From the data, return each line holding the word "nonpolar".

## Data supplied:
◇ ◇ ◇ ◇
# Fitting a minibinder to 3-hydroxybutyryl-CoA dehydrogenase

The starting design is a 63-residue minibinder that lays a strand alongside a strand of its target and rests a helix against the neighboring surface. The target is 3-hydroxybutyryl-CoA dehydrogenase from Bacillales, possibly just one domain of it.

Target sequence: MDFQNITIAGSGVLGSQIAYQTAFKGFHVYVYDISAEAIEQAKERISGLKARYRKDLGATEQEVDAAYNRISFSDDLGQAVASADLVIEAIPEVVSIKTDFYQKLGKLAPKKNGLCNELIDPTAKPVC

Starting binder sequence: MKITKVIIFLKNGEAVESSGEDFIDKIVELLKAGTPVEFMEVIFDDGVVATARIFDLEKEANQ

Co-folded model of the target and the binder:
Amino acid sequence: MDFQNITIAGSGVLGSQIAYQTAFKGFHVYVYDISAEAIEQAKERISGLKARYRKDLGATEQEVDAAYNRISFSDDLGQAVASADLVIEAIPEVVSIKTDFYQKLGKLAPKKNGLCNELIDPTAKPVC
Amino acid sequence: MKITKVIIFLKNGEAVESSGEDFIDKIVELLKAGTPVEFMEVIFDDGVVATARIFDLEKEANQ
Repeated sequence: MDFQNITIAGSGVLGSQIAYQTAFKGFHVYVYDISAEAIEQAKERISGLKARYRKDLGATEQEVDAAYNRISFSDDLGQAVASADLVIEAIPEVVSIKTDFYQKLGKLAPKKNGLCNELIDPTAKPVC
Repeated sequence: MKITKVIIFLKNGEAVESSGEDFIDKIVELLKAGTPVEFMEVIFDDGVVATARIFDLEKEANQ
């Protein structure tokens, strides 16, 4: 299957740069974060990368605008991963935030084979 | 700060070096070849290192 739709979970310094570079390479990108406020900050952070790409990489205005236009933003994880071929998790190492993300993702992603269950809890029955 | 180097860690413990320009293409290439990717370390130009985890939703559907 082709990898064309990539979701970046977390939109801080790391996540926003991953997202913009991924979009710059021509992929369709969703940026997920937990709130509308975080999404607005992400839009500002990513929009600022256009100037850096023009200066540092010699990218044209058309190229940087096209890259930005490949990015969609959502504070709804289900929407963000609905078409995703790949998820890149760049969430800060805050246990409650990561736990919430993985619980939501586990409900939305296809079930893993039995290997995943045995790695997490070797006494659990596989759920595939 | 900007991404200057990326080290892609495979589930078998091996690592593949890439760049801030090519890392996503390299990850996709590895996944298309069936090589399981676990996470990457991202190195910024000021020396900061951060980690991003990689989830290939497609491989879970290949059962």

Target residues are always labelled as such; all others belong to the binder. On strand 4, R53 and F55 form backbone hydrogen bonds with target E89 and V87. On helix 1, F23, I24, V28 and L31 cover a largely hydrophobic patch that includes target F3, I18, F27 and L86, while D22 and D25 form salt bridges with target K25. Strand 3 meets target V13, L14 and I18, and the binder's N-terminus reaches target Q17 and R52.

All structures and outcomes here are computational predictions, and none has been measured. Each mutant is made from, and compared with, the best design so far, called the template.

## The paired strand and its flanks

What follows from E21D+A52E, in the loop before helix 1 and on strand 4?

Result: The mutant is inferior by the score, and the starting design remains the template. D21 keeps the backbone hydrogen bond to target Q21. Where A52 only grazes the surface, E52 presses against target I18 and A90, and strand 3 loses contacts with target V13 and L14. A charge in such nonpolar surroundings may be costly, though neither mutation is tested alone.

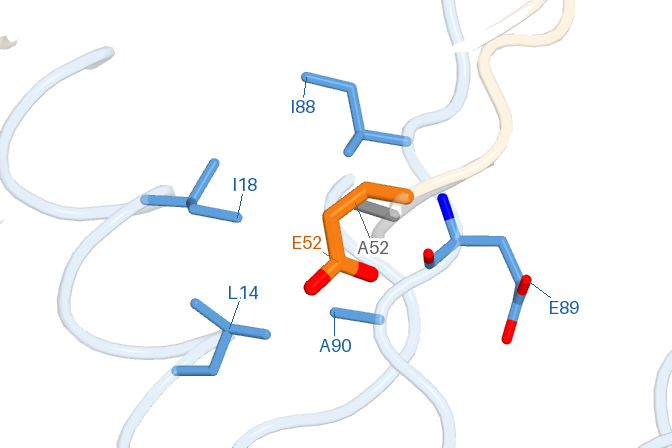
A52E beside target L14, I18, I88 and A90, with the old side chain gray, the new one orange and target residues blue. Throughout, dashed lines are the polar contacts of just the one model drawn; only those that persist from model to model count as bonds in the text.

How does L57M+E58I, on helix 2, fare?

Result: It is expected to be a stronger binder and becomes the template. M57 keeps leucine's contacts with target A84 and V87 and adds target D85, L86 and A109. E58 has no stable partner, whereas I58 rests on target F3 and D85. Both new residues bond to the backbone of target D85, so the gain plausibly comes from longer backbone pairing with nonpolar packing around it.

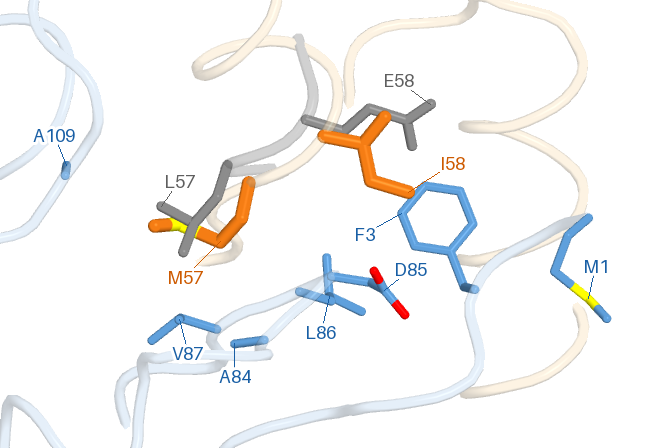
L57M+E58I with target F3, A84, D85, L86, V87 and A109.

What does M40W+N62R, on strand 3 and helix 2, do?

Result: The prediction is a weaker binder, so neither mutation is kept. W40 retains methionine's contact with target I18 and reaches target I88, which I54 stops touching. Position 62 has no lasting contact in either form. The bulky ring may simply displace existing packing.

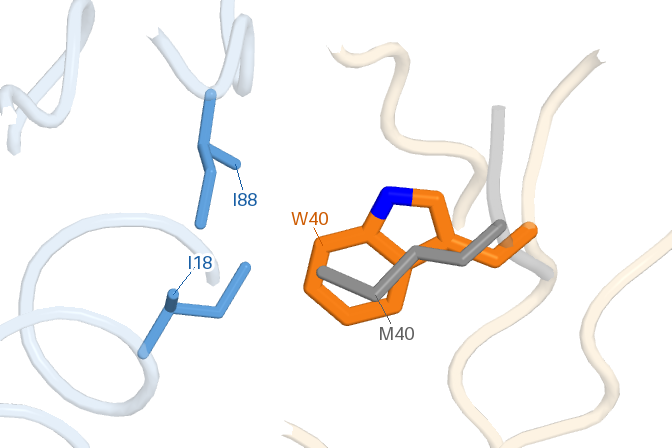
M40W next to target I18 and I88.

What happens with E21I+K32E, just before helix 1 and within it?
◇ ◇ ◇ ◇
## Task response:
Result: The mutant is inferior by the score, and the starting design remains the template. D21 keeps the backbone hydrogen bond to target Q21. Where A52 only grazes the surface, E52 presses against target I18 and A90, and strand 3 loses contacts with target V13 and L14. A charge in such nonpolar surroundings may be costly, though neither mutation is tested alone.
Result: It is expected to be a stronger binder and becomes the template. M57 keeps leucine's contacts with target A84 and V87 and adds target D85, L86 and A109. E58 has no stable partner, whereas I58 rests on target F3 and D85. Both new residues bond to the backbone of target D85, so the gain plausibly comes from longer backbone pairing with nonpolar packing around it.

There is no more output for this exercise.